Yes, professional athletes are adults but was protecting such a vulnerable, impressionable man who clearly had deep rooted problems a burden too far?
Yet following stunning revelations last week that Hernandez was severely affected by CTE – the degenerative brain condition caused by repeated blows to the head – this story, which the families of the victims thought had reached its conclusion, has suddenly started to move in a new direction.
And for commissioner Roger Goodell and his attempts to brush aside the concussion crisis which is threatening the future of American football, it makes extremely uncomfortable reading.
Medics at Boston University, who have become the leading voices in the battle to heighten awareness of the sport’s dangers, revealed Hernandez was indeed suffering from Stage 3 CTE – a level of damage only seen in ex-players around the 60-year-old mark. No-one this young has ever been affected so badly.
Of course, Hernandez clearly had severe mental issues. He wasted a multi-million dollar contract by gunning down defenseless Odin Lloyd, who was dating his fiancée’s sister, following an argument.

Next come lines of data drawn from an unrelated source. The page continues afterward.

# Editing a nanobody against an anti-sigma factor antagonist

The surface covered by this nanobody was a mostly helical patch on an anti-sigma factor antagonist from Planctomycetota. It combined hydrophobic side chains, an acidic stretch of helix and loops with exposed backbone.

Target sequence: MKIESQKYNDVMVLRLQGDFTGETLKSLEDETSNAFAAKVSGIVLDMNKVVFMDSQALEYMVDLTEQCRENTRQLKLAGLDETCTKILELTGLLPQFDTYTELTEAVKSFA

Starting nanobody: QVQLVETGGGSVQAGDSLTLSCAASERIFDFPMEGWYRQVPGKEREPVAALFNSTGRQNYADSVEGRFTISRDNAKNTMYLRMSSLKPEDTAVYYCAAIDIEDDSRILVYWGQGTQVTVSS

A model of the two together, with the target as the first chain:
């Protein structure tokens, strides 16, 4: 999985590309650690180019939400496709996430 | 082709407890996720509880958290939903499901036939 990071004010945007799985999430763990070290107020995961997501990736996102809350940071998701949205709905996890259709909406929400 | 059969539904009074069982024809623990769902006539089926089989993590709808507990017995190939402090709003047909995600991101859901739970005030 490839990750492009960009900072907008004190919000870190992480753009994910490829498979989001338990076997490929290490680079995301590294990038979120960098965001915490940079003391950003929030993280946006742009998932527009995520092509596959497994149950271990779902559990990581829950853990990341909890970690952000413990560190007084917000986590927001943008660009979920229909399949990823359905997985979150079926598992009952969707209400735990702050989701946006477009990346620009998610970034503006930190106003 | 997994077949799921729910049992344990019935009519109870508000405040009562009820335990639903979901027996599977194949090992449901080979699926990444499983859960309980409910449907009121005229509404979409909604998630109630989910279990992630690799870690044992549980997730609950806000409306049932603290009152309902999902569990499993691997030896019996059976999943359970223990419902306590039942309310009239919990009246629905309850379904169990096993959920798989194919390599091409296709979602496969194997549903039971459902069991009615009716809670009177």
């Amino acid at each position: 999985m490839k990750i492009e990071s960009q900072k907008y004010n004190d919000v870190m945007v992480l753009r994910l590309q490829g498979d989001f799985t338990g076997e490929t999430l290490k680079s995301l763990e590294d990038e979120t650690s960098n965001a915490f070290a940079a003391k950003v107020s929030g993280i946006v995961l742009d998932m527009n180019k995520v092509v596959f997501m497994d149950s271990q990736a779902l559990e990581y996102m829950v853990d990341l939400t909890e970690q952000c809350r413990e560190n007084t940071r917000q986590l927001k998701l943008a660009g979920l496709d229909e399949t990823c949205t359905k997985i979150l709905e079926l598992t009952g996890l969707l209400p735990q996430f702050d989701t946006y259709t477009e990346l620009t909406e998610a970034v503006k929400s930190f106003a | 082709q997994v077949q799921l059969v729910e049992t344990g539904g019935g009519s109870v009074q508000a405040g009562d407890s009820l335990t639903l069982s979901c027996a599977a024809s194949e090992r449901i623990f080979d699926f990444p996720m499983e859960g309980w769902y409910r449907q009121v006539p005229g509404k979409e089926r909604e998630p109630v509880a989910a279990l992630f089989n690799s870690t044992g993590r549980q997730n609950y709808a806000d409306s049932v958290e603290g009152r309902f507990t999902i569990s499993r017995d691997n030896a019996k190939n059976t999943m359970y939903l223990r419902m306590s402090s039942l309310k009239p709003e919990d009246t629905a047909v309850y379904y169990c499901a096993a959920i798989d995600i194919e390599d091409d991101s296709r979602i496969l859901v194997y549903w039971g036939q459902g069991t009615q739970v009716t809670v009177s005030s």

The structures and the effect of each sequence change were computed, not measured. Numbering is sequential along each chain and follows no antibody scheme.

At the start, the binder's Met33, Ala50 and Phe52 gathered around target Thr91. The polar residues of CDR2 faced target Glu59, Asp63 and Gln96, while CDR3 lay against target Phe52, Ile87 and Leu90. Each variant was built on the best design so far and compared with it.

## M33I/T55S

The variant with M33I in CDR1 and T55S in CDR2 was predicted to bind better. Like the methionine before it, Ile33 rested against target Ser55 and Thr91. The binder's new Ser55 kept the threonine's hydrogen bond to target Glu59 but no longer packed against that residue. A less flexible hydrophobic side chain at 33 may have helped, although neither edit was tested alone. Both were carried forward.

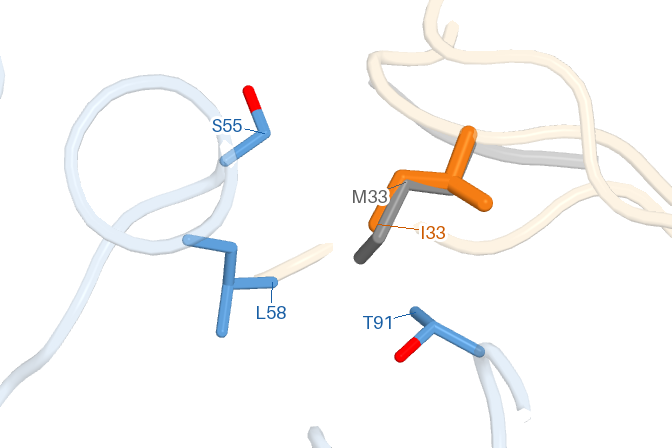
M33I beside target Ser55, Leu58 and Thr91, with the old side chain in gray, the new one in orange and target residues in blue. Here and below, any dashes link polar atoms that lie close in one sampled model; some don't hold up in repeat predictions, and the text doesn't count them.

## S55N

There were other scrapes and gangster-like behaviour. Not the actions of someone whose faculties are fully intact.
So while the debate over whether CTE – which is known to cause unduly aggressive, violent and wild behavioural swings – actually caused him to act so recklessly is a tremendously difficult one to navigate, it’s undeniable that his time in the NFL wreaked havoc with his head.

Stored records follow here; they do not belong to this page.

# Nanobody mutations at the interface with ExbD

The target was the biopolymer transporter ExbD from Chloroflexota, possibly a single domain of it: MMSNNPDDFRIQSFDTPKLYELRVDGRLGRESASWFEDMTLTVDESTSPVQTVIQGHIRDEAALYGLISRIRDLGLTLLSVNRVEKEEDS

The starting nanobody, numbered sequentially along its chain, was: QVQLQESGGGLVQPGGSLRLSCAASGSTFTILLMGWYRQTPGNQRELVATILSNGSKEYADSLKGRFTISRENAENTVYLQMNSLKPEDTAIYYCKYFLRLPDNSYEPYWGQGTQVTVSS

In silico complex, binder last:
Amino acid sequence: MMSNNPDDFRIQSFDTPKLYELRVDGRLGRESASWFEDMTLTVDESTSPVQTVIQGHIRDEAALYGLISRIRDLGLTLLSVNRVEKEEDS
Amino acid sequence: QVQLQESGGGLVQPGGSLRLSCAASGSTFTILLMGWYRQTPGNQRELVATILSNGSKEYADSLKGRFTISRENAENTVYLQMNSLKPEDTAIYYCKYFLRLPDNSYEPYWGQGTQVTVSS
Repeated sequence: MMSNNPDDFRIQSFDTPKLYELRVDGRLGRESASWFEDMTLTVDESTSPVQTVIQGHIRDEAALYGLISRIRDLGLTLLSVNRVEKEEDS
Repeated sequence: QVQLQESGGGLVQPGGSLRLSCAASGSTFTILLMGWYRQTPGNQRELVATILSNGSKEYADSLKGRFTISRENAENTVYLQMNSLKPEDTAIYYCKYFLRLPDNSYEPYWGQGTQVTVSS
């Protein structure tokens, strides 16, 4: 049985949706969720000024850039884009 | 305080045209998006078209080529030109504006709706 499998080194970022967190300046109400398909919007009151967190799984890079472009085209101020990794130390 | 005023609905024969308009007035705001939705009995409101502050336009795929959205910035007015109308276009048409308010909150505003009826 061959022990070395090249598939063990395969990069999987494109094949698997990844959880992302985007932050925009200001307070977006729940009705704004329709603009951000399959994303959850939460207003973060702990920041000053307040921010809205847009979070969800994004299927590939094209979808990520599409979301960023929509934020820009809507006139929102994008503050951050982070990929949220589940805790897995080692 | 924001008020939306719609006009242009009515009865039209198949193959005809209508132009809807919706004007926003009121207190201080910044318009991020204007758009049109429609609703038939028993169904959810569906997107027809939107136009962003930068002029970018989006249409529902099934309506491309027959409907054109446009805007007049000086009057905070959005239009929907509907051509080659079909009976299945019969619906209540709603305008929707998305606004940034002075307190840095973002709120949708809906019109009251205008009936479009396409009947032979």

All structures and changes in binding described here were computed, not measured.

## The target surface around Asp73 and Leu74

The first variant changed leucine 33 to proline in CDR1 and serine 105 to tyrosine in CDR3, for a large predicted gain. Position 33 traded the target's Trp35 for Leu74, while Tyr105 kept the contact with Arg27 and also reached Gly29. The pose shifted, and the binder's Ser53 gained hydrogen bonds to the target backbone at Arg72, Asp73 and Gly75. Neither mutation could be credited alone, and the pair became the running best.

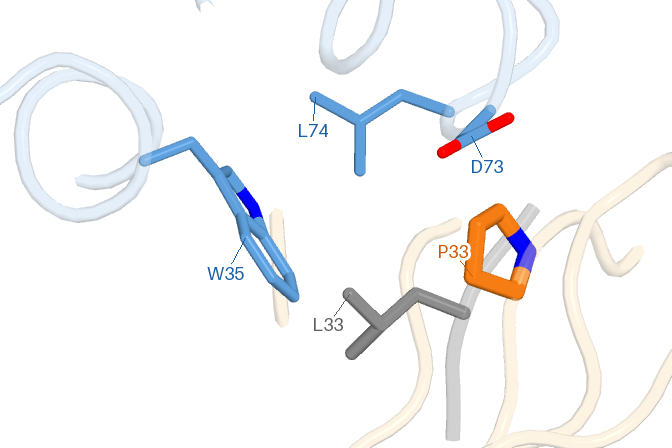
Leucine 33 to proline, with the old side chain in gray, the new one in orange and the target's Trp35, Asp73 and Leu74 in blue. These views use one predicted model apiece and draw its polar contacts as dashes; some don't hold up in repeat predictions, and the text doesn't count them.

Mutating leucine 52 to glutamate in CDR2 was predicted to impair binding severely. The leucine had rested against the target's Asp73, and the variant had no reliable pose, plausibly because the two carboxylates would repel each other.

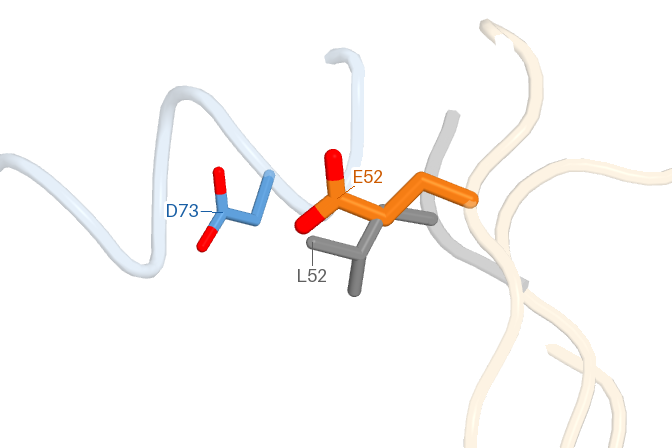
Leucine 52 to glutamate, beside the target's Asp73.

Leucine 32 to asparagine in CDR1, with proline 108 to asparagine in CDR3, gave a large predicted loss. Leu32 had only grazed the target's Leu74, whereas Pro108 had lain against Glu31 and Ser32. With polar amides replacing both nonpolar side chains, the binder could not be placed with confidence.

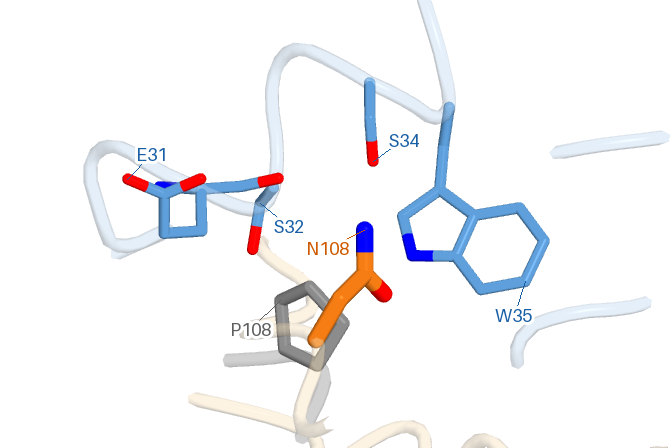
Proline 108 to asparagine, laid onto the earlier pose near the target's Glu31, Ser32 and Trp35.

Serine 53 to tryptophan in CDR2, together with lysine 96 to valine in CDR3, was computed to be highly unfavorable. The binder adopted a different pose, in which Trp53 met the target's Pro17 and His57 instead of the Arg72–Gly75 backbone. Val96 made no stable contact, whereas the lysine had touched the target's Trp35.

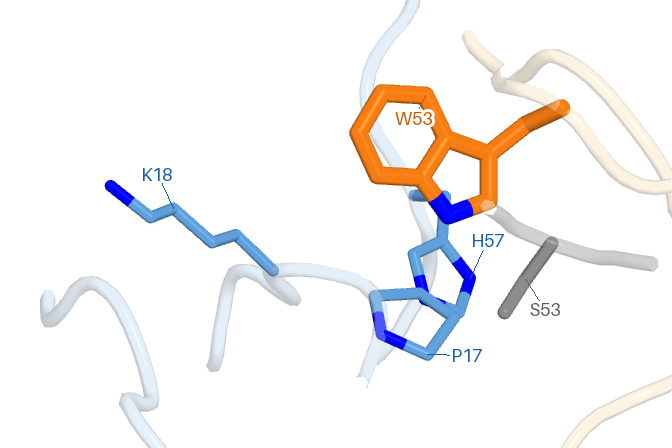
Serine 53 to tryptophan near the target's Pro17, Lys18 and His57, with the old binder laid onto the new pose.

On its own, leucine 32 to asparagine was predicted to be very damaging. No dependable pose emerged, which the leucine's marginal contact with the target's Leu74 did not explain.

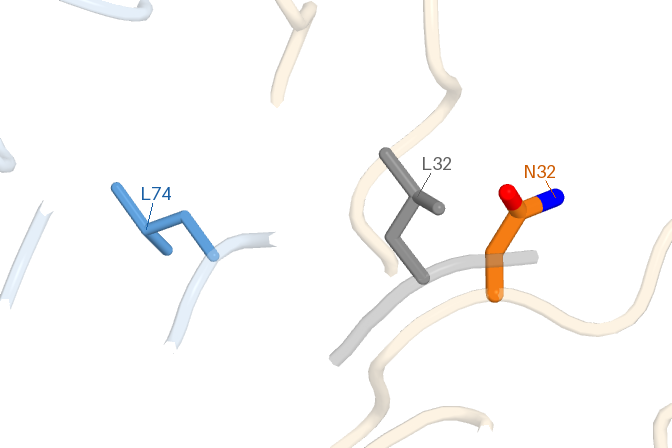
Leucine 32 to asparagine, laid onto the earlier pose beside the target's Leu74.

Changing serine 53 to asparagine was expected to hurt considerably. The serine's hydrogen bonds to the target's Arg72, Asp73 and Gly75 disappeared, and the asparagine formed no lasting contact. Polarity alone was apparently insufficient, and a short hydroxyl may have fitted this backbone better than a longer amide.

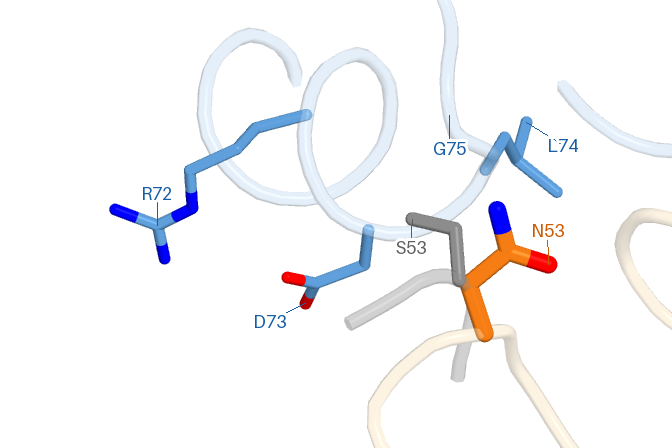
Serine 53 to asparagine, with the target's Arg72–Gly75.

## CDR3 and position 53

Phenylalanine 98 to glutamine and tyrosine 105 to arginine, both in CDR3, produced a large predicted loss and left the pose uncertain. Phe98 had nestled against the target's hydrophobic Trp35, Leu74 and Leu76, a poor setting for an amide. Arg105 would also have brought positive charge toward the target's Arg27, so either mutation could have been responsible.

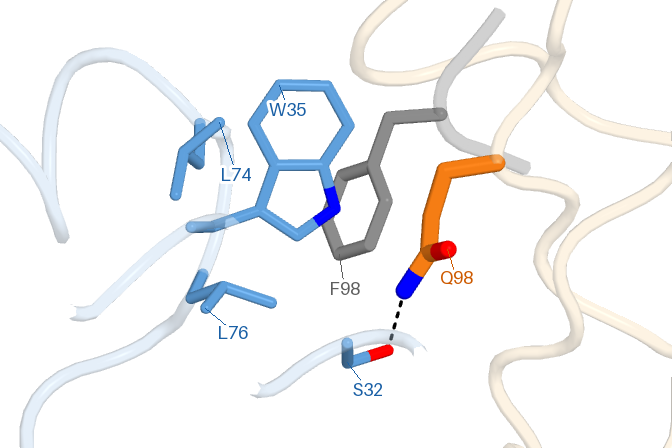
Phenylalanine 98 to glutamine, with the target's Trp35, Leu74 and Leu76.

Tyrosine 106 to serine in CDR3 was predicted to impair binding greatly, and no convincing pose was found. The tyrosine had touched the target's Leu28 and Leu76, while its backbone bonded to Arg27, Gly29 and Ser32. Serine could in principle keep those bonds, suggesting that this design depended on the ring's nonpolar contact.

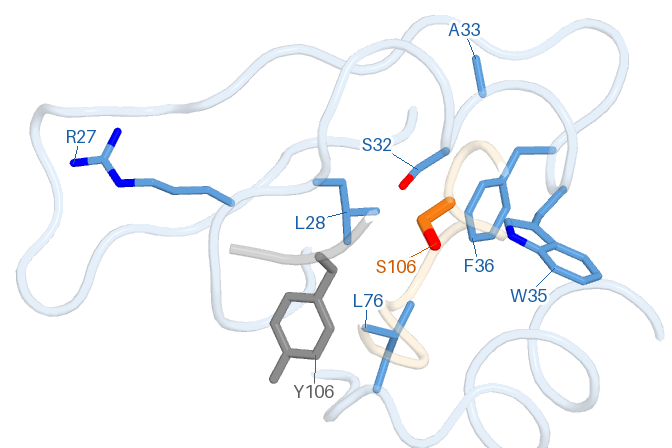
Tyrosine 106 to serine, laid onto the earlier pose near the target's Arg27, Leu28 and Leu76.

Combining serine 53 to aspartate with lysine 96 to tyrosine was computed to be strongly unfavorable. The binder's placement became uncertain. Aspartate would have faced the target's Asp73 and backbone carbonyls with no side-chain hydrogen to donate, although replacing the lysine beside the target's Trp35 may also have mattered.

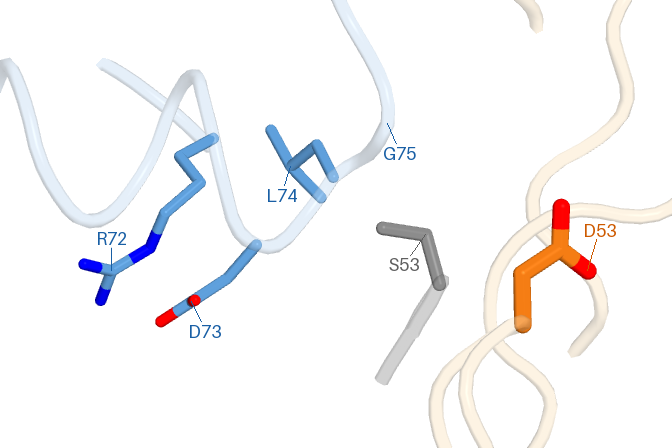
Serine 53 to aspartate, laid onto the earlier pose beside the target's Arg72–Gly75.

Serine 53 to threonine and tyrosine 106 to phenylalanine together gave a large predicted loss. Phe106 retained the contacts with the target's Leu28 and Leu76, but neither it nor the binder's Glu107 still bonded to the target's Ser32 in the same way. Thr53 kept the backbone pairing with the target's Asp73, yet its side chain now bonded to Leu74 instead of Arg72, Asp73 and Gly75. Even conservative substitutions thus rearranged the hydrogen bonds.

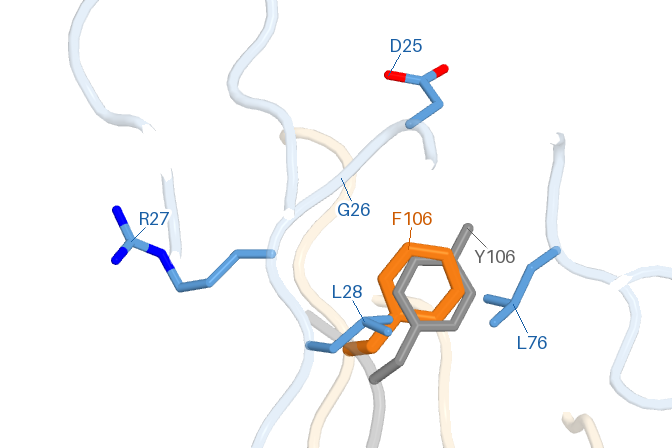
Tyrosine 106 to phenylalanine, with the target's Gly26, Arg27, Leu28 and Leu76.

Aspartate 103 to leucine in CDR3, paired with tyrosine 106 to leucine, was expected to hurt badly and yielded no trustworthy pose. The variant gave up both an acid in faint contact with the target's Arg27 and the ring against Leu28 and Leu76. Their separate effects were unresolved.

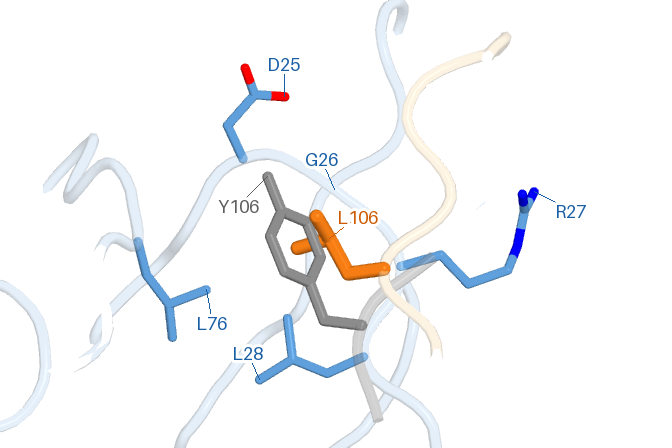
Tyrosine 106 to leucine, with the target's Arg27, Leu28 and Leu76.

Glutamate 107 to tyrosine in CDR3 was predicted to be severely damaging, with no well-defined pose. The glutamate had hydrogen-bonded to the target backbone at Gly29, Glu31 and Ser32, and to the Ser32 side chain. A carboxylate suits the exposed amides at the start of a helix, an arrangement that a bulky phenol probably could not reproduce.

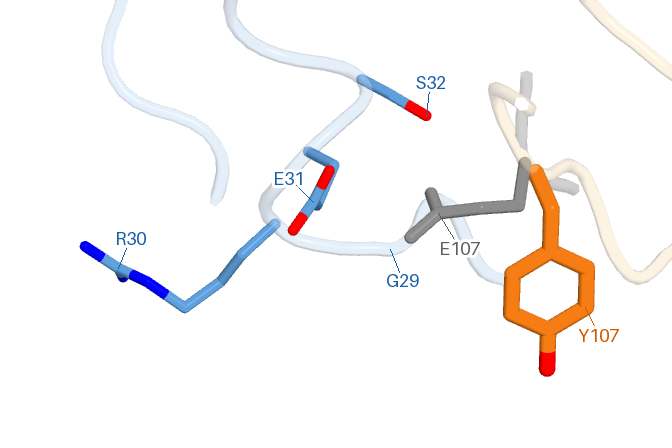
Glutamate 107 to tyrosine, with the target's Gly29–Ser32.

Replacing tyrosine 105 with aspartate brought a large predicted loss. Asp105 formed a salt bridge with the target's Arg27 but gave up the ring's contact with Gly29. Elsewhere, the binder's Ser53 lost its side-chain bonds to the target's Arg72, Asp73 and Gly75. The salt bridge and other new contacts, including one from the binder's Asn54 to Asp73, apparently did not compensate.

A recent study found signs of the disease in 110 of 111 NFL players whose brains were inspected.
Not all of them became psychopathic murderers.
In fact, in the similarly tragic cases of Junior Seau and Dave Duerson, the only shots fired were fatally at themselves.
Though who’s to say that it didn’t play any part at all in his shocking demise? His injuries were caused by football so it’s fair to speculate that his death was also linked.
Hernandez’s attorney Jose Baez is certainly playing that card.
He accuses the NFL of hiding the true dangers of the sport.
“Defendants were fully aware of the dangers of exposing NFL players to repeated traumatic head impacts,” Baez said in the lawsuit. “Yet, defendants concealed and misrepresented the risks.”
The concussion timebomb has been ticking for a while – it’s already cost almost $1 billion in lawsuits though President Donald Trump stupidly accused referees of “ruining the game” at the weekend with their clampdown on dangerous challenges – yet could now be ready to explode.
Science is working hard to unearth more harsh truths but isn’t there yet.
Those in the game will point to those ex-players who are totally fine. They will stress the stats mask the realities. Just like boxers, NFL players know the risks when they sign on the dotted line.
This gruesome new chapter, however, must be the start of more preventative measures.
Better helmets have been introduced. Supposedly safer ways to tackle have also been brought in to not only safeguard today’s stars, but those of tomorrow as well.
The Canadian Football League recently announced full contact practice sessions are to be banned during the season.
The NFL currently have 14 per season which was agreed in the 2011 Collective Bargaining Agreement so don’t expect any major overhaul right now.
The legal battles will continue to rage as will the debates about player safety.
Yet with all these new gruesome details being laid bare, how can the NFL survive without making drastic changes?
The answer, if Goodell is listening, is it surely cannot.